Ama ben beynimizin bize eski melodilerle nasıl işkence ettiğinden değil de izlediğim Moxie’den ve beni neden haddinden fazla etkilediğinden bahsedeceğim. Disney Channel’ın Demi Lovato olsun, Selena Gomez olsun, Debbie Ryan olsun üzerimize yığdığı filmlerden en çok aklımda kalanı Asi Ses. Elbette ki vasat bir film, klişe, mesaj deseniz “bilemiyorum?” oyunculuk deseniz “yok ki?”. Ama işte aklımda kalmasının bir nedeni var, 10 yaşındaki ben o filmi çok sevmiştim ki film bunu da o “dahiyane” formülüne borçluydu—popülaritesi olmayan utangaç karakter gizli bir kimlik altında inanılmaz şeyler yapar.

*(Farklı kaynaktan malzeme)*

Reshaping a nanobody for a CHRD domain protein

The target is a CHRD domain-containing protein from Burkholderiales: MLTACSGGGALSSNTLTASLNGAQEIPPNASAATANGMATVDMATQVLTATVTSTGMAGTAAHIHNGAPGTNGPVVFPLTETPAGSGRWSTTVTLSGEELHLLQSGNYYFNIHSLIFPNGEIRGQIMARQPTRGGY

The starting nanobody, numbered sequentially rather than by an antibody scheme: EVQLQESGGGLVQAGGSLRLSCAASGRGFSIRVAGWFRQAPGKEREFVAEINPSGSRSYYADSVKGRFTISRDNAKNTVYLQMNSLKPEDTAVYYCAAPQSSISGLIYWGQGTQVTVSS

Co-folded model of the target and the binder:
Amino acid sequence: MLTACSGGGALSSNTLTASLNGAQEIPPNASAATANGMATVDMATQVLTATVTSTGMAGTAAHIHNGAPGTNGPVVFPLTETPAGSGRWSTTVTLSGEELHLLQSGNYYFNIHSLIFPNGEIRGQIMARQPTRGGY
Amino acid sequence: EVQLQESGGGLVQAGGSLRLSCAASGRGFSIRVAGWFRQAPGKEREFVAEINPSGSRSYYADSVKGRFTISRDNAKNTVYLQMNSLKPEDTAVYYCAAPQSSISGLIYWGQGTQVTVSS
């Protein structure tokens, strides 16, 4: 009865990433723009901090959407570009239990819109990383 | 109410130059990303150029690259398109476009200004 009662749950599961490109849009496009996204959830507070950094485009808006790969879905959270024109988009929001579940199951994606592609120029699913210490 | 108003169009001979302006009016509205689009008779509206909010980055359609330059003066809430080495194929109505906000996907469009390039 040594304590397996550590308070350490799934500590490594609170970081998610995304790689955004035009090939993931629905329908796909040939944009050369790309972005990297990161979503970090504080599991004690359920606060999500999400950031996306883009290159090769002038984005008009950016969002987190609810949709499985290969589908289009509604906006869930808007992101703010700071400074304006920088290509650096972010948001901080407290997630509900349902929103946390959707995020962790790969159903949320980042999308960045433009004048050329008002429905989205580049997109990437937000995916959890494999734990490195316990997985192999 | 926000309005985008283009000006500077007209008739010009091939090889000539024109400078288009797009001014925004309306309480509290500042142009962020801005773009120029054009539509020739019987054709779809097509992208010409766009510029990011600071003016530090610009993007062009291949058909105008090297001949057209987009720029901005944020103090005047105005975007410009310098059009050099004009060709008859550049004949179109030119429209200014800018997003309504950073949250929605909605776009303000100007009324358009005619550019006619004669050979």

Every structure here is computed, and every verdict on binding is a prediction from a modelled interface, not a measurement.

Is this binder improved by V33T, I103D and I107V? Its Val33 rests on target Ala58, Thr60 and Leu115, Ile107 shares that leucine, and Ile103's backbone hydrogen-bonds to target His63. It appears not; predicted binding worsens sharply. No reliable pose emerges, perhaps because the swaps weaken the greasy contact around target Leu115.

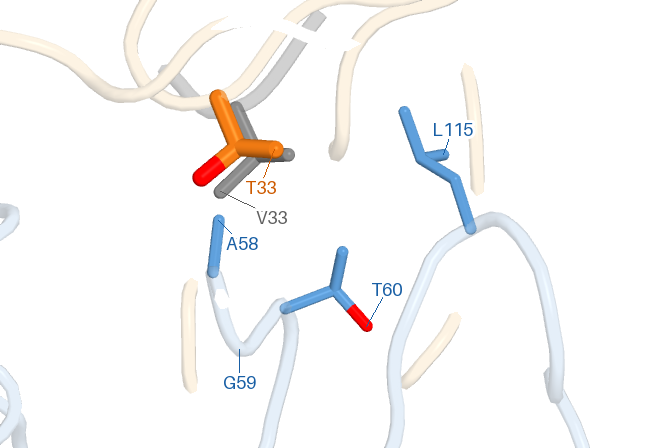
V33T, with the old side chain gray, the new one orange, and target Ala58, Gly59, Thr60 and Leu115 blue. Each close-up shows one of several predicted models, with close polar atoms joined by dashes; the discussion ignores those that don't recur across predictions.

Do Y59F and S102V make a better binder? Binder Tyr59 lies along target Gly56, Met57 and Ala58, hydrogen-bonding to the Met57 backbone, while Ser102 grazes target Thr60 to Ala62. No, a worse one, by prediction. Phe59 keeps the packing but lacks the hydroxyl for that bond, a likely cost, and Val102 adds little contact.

Hannah Montana da bu formülle çalışıyor, Spider-Man de, hepimiz yana yakıla gizlice başımızdan büyük işlere kalkışmak istiyoruz o yaşlarda. Zorbalık taslayanın arkasından gülecek bir şeyimiz olsun istiyoruz. Moxie de aynı formülü uyguluyor ve evet, beni haddinden fazla kendisine çekip haddinden fazla üzüyor, haddinden fazla güldürüyor.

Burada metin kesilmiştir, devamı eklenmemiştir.